Under Thomas of Desmond’s leadership, the Butler army was decimated and Edmund MacRichard taken prisoner. Perhaps John Earl of Ormond had been right not to risk battle, or perhaps it was the absence of his contingent, and his leadership, that had proved fatal to his cause.

According to the Four Masters, the survivors of the defeated army managed to retrieve and bury only 410 of their slain before the dogs and birds of prey devoured the rest; in his genealogy of the FitzGeralds of Desmond, Fr. Mícheál Ó Cléirigh, one of the authors of the Four Masters, wrote that countless of them died and  were  drowned  in  the Suir’, although Bishop Carrigan later argued that they more probably drowned ‘in their stampede over the Pill. All along the line of battle, as handed down by tradition, human bones have been frequently dug up.’ Carrigan’s objection is based on the assumption that the routed Butlers would have fled eastwards over the Pil to take refuge in the Walsh Mountains of County Kilkenny rather than southwards towards the much wider Suir (unless perhaps herded that way by their enemies).

After routing the Butler forces, the new Earl of Desmond went on to take Kilkenny and many other Butler towns. Edmund MacRichard was forced to pay a ransom to secure his release, which in true Thomas-Earl-of-Desmond style was to be paid at least in part in precious manuscripts. We know this because Earl Thomas had the following explanation written in Irish in the margin of folio 110 of the Butlers’ copy of the famous Psalter of Cashel:

This was the psalter of Edmund MacRichard Butler until the defeat of Piltown was inflicted upon the Earl of Ormond and MacRichard by the Earl of Desmond, when this book and the Book of Carrick were obtained in the redemption of MacRichard. And it was this MacRichard that had these books translated for himself and they remained in his possession until Thomas, Earl of Desmond, wrested them from him.’

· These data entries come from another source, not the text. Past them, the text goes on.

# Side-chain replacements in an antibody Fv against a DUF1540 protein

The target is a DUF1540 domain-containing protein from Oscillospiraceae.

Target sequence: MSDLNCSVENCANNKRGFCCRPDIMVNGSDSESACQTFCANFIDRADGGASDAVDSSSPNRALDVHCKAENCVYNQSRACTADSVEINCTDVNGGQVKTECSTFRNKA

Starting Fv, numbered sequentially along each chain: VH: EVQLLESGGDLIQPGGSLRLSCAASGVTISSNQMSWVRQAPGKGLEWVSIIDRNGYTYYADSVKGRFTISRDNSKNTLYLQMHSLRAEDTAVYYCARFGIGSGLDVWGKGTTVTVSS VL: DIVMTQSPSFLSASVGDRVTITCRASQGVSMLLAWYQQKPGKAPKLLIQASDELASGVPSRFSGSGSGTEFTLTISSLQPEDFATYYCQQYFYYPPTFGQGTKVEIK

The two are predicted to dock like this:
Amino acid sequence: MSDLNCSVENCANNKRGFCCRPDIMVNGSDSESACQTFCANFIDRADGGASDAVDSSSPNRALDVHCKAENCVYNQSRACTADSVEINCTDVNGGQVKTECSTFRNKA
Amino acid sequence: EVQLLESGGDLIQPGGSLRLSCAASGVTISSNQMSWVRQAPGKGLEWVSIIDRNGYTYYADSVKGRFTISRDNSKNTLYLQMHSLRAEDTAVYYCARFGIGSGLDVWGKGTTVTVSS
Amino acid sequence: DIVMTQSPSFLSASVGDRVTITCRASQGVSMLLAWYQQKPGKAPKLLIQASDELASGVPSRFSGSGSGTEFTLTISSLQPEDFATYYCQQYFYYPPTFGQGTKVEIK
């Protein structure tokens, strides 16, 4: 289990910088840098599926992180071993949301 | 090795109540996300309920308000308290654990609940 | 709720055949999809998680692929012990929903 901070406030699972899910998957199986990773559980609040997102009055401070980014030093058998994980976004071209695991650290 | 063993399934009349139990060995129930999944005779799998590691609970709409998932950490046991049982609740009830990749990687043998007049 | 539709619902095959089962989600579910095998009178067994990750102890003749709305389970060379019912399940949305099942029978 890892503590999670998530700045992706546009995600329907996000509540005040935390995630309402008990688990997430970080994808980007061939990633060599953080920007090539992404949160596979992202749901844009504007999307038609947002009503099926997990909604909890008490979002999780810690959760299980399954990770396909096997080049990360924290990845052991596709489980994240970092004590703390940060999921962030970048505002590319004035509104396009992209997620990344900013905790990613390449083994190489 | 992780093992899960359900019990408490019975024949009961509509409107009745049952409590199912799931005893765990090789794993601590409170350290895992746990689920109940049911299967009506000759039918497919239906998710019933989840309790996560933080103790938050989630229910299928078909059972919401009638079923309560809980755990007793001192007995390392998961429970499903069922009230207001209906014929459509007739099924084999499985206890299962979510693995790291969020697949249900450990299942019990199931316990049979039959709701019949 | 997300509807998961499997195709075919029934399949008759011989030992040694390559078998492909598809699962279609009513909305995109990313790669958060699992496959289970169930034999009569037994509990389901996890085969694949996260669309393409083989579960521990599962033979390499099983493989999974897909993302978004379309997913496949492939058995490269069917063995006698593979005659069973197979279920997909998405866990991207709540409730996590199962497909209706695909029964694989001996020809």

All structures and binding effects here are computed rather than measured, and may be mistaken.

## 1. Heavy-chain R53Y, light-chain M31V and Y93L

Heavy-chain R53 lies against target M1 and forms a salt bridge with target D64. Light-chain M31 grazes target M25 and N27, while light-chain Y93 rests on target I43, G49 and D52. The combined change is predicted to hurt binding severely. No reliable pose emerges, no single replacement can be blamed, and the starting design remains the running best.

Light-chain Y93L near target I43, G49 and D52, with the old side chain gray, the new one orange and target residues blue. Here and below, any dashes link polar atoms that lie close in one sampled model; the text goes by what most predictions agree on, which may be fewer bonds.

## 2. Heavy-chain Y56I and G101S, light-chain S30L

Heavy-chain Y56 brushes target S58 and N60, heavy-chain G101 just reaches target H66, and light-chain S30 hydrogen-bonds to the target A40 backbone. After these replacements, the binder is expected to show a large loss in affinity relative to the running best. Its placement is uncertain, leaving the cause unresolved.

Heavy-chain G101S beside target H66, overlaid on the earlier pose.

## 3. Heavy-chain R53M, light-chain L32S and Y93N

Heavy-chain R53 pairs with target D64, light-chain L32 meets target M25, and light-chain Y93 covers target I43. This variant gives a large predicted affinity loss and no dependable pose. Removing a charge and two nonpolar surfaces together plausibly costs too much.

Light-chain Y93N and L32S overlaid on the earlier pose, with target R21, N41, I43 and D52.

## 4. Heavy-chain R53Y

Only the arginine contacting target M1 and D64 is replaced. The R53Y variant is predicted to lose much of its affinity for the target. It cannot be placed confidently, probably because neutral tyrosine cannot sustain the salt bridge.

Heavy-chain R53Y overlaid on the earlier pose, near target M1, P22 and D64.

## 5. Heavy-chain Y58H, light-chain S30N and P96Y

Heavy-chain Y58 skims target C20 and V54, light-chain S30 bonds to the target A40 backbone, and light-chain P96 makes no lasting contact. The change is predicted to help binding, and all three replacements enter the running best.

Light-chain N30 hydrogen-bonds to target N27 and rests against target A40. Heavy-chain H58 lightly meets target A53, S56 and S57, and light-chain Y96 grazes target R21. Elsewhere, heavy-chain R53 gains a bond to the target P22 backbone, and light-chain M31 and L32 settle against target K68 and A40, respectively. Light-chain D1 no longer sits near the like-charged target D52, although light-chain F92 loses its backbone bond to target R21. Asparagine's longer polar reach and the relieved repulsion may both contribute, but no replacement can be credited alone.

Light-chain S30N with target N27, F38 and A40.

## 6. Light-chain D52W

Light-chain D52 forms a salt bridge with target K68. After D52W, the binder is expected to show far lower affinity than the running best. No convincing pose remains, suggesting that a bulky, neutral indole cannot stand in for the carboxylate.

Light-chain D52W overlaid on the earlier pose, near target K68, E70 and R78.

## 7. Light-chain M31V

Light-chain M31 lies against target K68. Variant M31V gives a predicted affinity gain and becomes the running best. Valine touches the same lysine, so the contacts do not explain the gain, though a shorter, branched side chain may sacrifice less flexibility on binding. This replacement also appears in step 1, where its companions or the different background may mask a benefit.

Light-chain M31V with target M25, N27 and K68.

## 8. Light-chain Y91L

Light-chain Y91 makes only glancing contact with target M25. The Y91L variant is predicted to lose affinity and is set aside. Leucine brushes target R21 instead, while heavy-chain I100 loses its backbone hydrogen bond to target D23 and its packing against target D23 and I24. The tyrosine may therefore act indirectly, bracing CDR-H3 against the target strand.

According to the Four Masters, the Earl of Ormond’s younger brother Thomas now also put in an appearance, though he seems to have stayed at sea, where he captured four ships. Perhaps it was through his aid that Ormond succeeded in escaping from Ireland. If Jasper Tudor had indeed been involved with the Butler rebellion, he too managed to escape, because at the end of October he was with Queen Margaret when she landed at Tynemouth and went on to seize Bamburgh.

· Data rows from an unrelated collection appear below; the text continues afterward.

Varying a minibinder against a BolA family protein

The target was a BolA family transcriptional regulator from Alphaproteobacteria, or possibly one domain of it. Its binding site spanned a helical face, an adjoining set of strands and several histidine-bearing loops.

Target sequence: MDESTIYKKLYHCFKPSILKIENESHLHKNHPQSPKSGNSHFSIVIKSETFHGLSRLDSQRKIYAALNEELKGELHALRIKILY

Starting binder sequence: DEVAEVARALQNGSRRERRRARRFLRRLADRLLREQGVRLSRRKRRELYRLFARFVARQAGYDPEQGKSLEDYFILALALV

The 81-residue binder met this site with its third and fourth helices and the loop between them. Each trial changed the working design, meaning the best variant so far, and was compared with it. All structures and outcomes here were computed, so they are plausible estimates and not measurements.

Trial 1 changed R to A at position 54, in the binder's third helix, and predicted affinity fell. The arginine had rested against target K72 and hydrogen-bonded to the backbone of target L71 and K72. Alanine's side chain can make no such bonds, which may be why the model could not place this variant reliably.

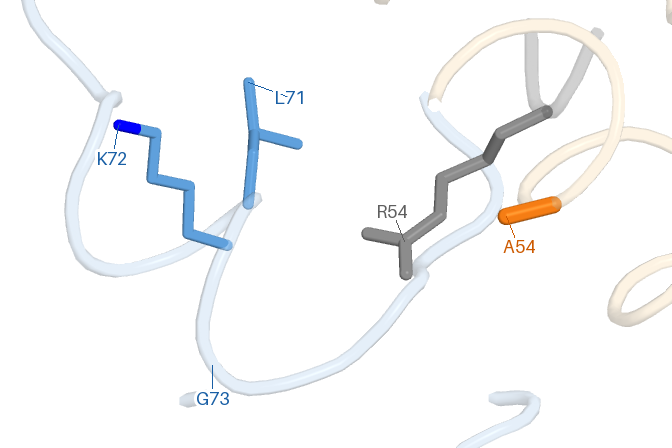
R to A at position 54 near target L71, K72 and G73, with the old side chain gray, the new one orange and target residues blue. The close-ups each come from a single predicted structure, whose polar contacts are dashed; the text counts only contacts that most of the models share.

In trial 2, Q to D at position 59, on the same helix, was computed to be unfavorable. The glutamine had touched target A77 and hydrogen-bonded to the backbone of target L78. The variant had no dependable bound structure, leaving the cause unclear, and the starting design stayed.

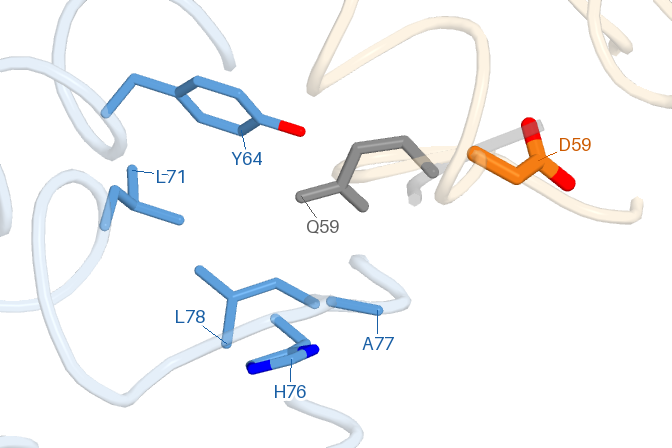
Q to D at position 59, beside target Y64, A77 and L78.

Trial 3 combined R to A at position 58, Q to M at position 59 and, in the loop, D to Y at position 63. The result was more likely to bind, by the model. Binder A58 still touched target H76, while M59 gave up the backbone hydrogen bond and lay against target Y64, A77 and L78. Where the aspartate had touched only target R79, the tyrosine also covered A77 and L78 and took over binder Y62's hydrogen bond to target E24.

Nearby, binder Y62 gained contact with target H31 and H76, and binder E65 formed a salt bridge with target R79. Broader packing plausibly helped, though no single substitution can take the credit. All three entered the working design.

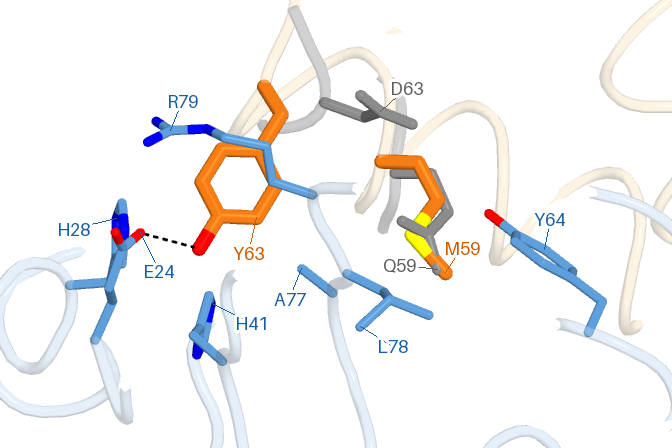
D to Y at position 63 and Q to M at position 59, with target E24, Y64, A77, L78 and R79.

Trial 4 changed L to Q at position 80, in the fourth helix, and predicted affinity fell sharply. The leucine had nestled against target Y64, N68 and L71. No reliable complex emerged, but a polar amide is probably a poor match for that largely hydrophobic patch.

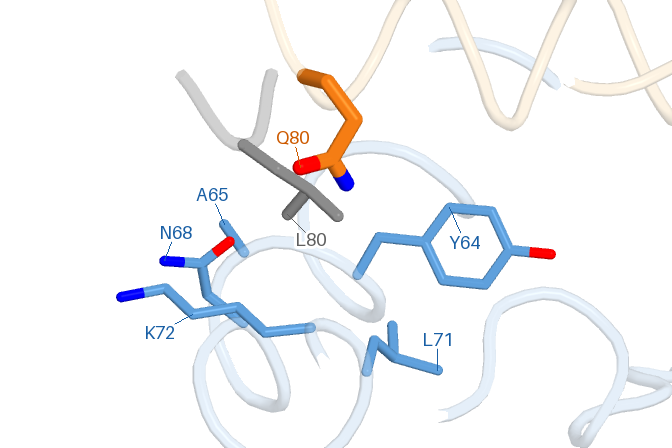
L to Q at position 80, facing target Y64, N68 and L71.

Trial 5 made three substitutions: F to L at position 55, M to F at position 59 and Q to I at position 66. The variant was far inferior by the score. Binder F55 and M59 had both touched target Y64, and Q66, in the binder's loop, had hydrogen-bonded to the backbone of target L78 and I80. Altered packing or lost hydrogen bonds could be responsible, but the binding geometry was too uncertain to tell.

The Fruits of the Victory and the Defeat

In the middle of October, Deputy Portlester had held a parliament in Dublin that passed an Act of Attainder against the Butler brothers. Finally, their Irish lands were officially and lawfully confiscated, and the Anglo-Irish could no longer style Sir John Butler ‘Earl of Ormond’. When King Edward heard of the new Earl of Desmond’s resounding victory over the Butlers he was so impressed that he appointed him as his new Deputy Lieutenant. Sir John Butler made further attempts to retake his Irish lands over the following two summers, each time being repelled by Desmond’s forces. Finally, in September of 1464 he gave up the attempt and sailed into exile.